If you're like most people, your home may be your greatest single asset an investment that will hopefully increase in value over time. You home may also be your largest expense and debt. Safeguarding your investment starts at the beginning, with the mortgage itself. Here are some tips:
- Shop around for the best mortgage value when buying a home. Factors to consider include:
- Interest rates, points and length of mortgage. Make sure you are comfortable with the mortgage payments from the start.
- Buy the house you need, with the payment you can afford. And if you think that a few percentage points in the interest rate don't make much of a difference, think again.
- Always check the reputation and stability of the financial institution. It is common practice among some institutions to sell mortgages to companies which offer limited, if any, service after you sign. Ask before you sign.
- Shop around for refinancing. With interest rates hovering around 7%, now may be the best time to review your mortgage and see if you can refinance at a better rate and a lower monthly payment. The rule of thumb is that if you can get a rate at least two percentage points lower than your current one, refinancing may be your best bet.
- Be aware of the dos and don'ts of home equity loans. Home equity loans have become the primary source of instant cash for many families. But keep in mind that you are actually borrowing from yourself tapping the equity you have accumulated in your home. There are two types of home equity loans. The first is a fixed loan, the traditional second mortgage. The second is an equity line of credit. Once the loan is approved, a sum of money is ready and waiting for you when you need it. It sometimes comes complete with check writing privileges.
Consider home equity loans as a source of financing only when:
- You would ordinarily borrow money anyway such as for home improvements or major repairs, college expenses, a new car.
- You expect to remain in your current home for several more years.
- You have a plan and the means to pay yourself back. A home equity loan should be used to help you achieve major objectives not bail you out of trouble. And remember, you are borrowing from your own future.
Don't consider a home equity line of credit if:
- You are in a financial bind. If you're already strapped for cash, taking on the burden of that extra payment could jeopardize your home.
- You are thinking about using it to fund a vacation or some other well-deserved treat.
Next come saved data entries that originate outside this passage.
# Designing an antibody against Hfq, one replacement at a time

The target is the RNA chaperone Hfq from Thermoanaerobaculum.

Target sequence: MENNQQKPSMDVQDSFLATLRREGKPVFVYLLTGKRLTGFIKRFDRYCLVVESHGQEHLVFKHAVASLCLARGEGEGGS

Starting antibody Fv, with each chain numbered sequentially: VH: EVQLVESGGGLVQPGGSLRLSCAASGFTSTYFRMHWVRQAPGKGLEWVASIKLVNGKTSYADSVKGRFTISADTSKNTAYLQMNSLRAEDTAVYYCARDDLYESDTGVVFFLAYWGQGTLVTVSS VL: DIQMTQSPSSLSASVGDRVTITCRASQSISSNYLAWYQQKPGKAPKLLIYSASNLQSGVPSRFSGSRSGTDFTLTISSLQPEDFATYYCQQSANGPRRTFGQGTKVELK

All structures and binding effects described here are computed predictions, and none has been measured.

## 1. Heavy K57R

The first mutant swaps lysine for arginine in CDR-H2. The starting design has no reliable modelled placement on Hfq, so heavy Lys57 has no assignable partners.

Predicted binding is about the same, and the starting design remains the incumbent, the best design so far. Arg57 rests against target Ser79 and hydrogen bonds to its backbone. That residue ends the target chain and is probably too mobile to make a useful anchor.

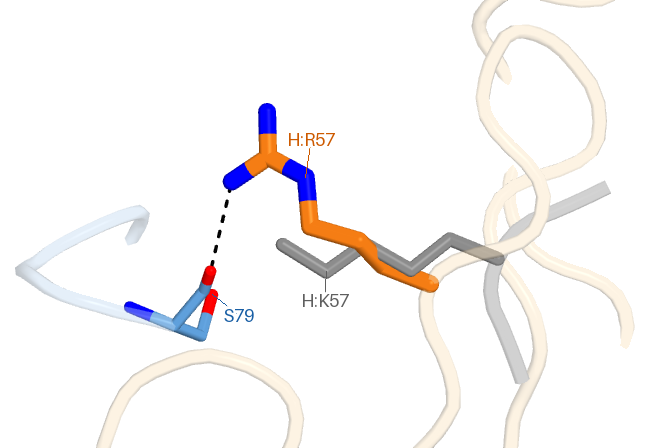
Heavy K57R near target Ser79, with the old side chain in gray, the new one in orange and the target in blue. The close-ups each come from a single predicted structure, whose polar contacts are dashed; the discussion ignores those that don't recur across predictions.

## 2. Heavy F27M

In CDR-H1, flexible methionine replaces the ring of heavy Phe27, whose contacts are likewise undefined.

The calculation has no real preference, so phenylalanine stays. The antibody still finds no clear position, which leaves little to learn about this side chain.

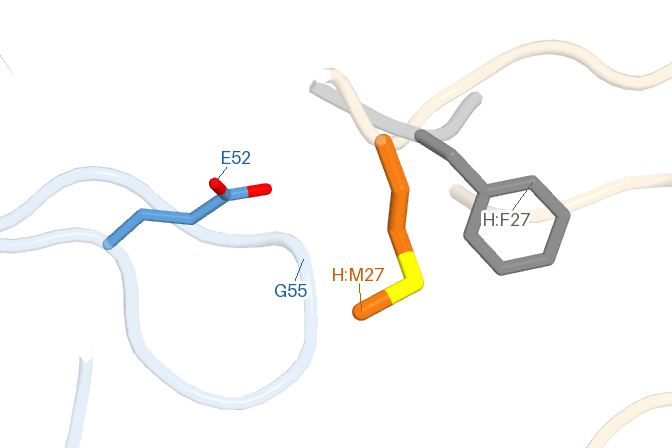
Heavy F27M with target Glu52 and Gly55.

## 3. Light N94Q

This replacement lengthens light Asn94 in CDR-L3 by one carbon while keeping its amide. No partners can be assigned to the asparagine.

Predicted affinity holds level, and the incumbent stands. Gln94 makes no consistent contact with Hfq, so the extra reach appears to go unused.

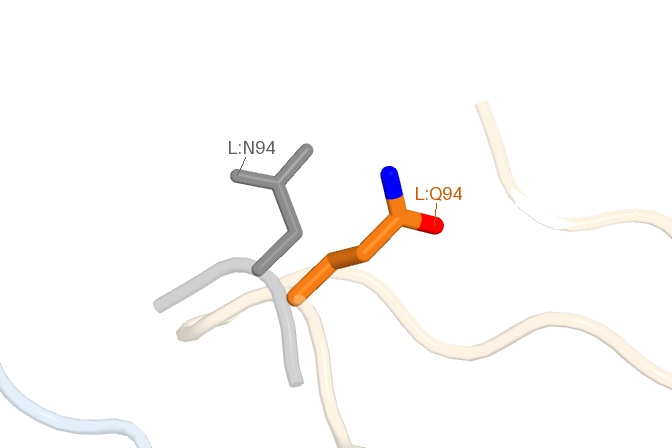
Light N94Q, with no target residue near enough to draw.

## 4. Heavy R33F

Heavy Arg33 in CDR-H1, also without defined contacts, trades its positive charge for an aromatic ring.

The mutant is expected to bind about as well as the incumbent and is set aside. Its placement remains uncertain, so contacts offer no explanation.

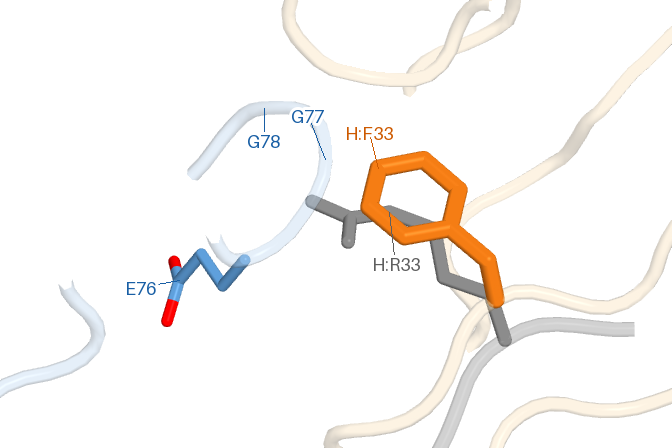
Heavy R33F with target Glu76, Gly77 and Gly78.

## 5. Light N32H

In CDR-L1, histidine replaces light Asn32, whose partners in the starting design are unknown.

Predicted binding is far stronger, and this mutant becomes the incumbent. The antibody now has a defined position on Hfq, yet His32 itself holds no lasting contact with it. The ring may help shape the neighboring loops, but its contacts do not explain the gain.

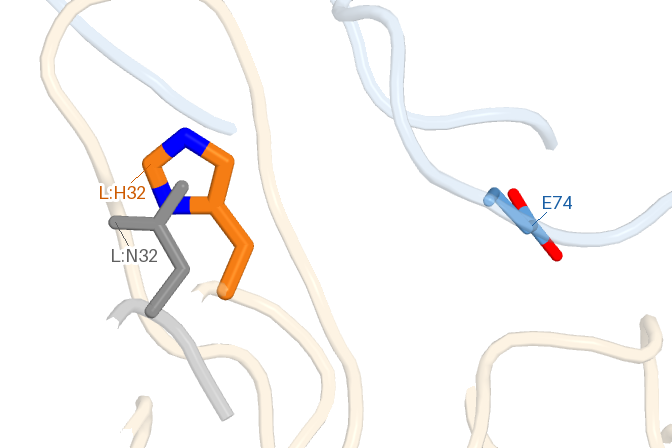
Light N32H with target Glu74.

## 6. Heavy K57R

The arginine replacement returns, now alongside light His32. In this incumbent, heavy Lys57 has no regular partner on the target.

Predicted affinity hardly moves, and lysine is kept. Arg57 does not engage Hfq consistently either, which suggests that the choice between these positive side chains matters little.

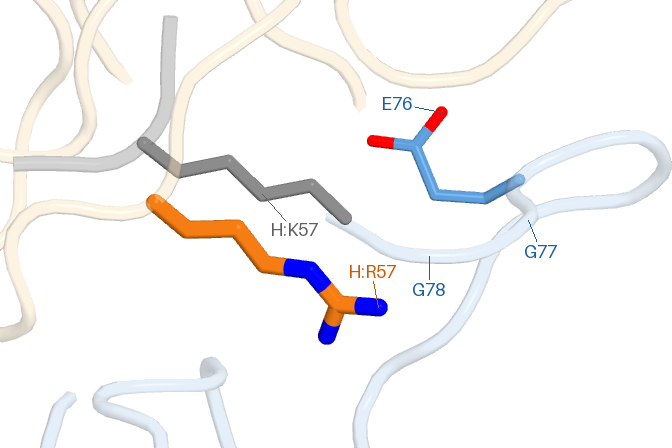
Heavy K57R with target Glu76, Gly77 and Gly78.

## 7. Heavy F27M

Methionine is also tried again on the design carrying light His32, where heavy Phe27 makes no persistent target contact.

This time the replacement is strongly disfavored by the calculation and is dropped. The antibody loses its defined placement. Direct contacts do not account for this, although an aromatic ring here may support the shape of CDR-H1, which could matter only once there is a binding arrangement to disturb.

- Protect yourself and your family with adequate life and disability insurance, in addition to your homeowner's coverage. If you have a mortgage or home equity loan obligation, it is crucial that you carry adequate insurance on household income earners. As long as everyone remains alive and well, the debt will be paid off as planned. But what if one of you dies or becomes disabled? That's where the insurance helps. It can provide needed cash at a critical moment to either pay off the debt or enable your family to continue making payments.
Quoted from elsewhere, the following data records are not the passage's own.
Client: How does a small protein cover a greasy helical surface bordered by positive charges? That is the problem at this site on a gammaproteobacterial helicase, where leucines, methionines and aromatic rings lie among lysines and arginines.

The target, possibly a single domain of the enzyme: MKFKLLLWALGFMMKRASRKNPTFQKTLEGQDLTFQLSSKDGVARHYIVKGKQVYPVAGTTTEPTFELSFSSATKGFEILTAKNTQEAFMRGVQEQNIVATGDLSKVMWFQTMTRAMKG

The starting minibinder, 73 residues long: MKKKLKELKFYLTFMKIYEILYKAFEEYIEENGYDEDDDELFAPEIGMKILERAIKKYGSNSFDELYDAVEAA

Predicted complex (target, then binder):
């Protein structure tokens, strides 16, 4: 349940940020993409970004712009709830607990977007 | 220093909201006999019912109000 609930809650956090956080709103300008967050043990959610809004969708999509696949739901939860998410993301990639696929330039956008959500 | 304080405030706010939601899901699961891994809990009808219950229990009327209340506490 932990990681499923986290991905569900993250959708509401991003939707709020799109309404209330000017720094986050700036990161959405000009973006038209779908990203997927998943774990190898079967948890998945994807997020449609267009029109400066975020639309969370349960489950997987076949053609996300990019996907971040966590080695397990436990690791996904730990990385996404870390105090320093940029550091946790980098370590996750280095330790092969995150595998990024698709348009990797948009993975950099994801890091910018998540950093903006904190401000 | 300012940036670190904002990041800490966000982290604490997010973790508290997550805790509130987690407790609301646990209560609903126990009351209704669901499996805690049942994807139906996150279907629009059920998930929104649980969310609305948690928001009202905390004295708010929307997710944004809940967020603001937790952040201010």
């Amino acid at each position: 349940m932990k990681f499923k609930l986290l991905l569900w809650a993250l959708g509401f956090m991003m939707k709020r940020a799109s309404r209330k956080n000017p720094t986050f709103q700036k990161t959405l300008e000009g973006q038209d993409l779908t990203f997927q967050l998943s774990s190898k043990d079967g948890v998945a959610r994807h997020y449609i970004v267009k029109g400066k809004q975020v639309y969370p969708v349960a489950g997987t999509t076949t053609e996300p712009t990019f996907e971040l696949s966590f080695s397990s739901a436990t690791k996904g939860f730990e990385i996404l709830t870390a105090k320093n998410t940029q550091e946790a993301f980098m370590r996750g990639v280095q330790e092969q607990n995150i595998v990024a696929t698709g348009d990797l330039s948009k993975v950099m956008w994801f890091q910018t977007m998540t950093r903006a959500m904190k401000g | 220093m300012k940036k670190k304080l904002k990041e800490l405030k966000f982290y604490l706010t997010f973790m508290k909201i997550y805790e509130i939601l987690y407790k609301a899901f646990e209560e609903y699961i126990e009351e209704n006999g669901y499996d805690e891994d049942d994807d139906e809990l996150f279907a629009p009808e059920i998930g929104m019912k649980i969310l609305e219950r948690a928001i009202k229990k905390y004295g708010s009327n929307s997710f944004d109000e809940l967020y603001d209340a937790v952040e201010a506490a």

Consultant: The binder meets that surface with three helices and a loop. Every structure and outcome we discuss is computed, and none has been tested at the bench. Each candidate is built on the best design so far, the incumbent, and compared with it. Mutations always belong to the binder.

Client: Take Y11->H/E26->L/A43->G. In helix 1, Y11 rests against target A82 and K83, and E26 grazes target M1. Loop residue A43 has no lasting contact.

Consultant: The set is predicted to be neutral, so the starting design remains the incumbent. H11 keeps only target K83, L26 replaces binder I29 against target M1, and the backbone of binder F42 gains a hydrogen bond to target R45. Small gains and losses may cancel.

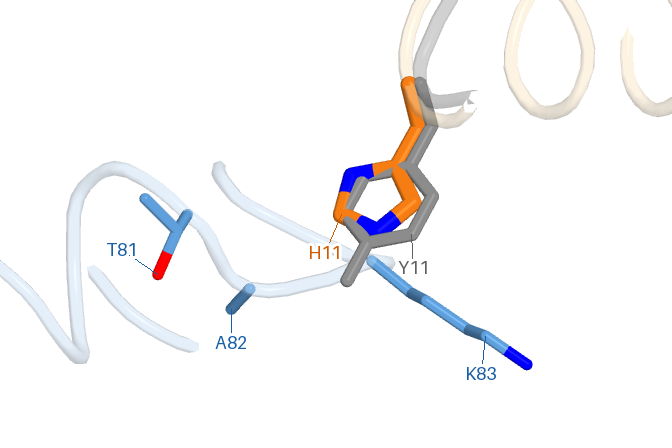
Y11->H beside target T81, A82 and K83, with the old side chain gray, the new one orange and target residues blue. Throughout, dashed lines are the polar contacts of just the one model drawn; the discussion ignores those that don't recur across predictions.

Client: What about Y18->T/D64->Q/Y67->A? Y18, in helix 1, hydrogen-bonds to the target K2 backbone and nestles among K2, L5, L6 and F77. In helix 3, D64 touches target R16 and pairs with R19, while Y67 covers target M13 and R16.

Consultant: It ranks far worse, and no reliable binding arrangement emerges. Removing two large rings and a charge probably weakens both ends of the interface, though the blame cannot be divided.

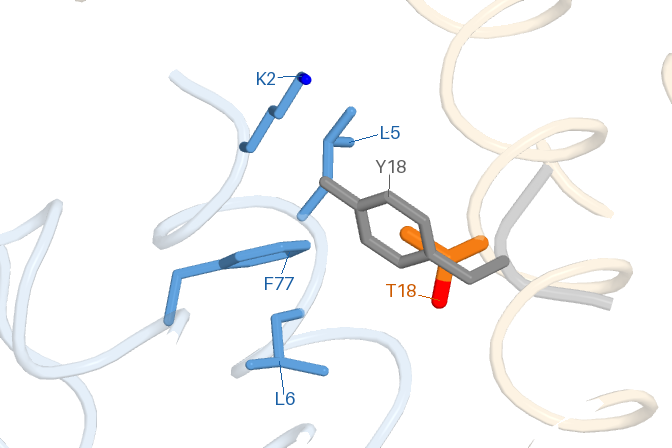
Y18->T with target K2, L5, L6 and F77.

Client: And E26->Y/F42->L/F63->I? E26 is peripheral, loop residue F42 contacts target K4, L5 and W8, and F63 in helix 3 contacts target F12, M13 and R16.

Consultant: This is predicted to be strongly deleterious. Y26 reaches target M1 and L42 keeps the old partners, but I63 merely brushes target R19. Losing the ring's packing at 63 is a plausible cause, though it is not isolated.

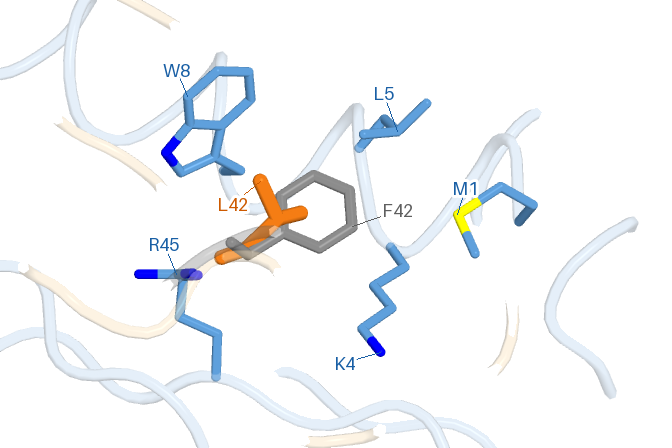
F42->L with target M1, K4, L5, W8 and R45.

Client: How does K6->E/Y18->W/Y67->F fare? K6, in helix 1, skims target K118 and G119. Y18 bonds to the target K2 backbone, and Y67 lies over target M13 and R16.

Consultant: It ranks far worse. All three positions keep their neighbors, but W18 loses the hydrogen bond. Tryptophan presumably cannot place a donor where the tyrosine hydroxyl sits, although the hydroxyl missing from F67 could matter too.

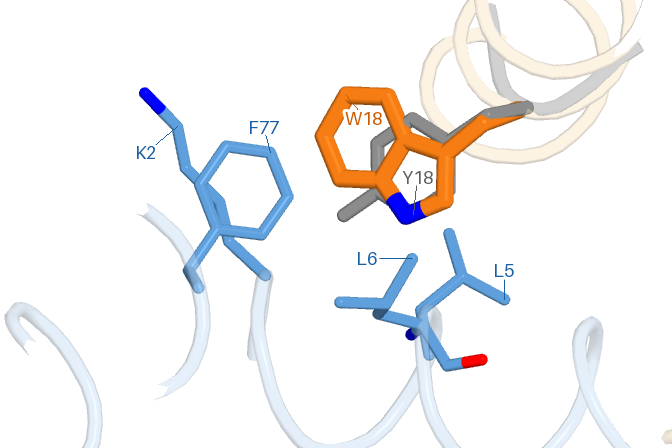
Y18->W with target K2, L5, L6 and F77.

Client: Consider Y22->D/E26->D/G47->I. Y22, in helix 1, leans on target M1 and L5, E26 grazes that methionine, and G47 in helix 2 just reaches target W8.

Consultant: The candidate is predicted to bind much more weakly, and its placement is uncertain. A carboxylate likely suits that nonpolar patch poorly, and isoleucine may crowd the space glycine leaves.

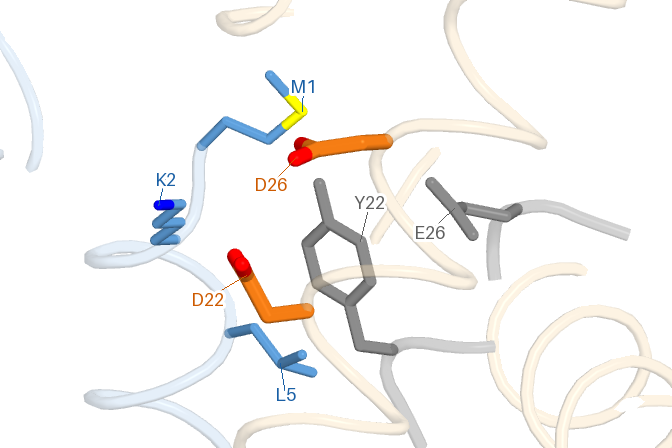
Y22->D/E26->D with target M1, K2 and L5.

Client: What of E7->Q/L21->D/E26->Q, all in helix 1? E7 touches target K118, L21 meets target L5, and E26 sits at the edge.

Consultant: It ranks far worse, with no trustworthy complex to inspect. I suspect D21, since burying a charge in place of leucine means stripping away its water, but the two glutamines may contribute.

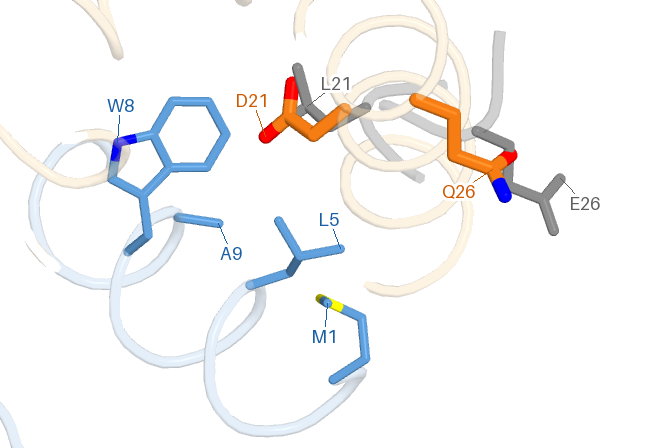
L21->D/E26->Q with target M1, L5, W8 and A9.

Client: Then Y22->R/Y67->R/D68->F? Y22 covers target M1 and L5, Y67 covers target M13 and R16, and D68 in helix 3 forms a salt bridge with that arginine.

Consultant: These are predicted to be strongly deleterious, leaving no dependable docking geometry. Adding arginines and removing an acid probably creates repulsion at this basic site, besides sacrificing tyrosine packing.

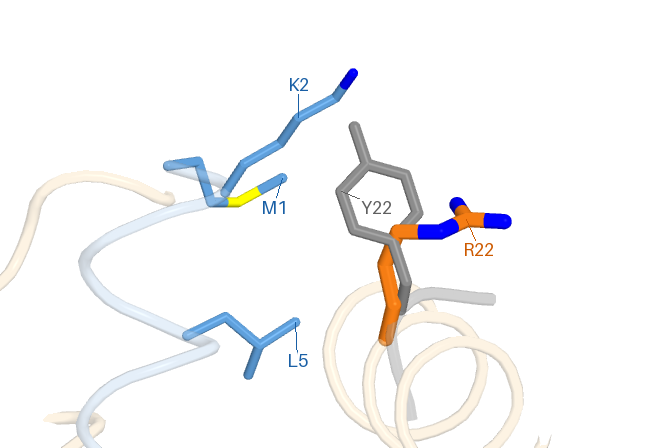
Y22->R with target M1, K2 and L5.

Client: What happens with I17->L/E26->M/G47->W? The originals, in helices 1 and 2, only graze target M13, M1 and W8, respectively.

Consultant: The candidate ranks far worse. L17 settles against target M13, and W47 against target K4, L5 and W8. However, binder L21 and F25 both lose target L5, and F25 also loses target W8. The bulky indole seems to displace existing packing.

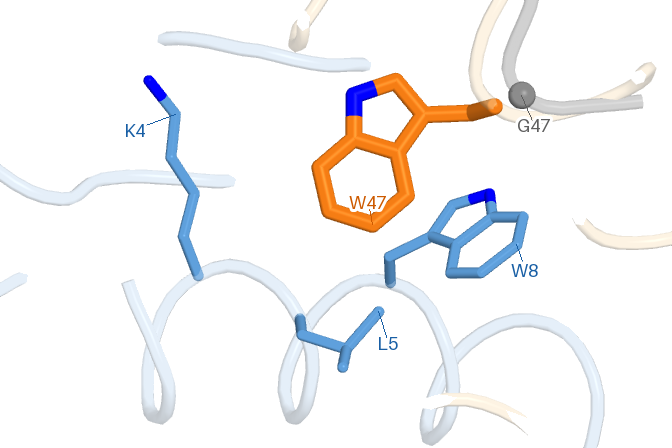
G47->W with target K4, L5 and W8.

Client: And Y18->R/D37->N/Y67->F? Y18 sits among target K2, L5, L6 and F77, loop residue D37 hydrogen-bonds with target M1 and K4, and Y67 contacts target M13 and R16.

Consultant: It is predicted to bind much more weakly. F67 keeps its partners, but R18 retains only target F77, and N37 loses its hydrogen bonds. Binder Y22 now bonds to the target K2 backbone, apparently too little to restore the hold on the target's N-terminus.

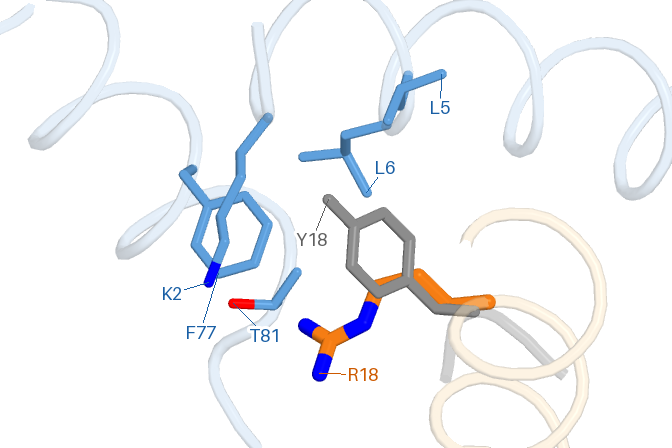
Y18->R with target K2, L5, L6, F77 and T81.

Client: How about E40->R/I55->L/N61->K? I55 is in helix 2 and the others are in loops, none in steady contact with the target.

Helpful Hint... Personal Residence Trust
Grantor Retained Interest Trusts are a type of irrevocable trusts for assets that are quickly appreciating in value. Essentially, this type of trust allows you the right to transfer assets, yet receive income from them or use them. The value of your gift will be reduced by the income you receive when it is passed down.
In the Qualified Personal Residence Trust, a grantor with a large residential value donates his or her residence to an irrevocable trust but retains the right to live in the residence for a certain period (again reducing the value of the home by the time he or she uses it). After that term, the residence becomes the property of the remainder beneficiaries (usually the family). With this trust, the grantor's residence can remain in the family while providing a significant estate tax savings, especially if the property appreciates.
There may be current gift tax consequences, but the overall all benefits should be greater than the current taxes. If the grantor dies before the term of the trust expires however, the value of the residence will go back into the estate. If all parties understand the transaction, there usually isn't a problem finding a suitable place for the grantor to live after the trust ends; the recipients might even rent it back to the grantor.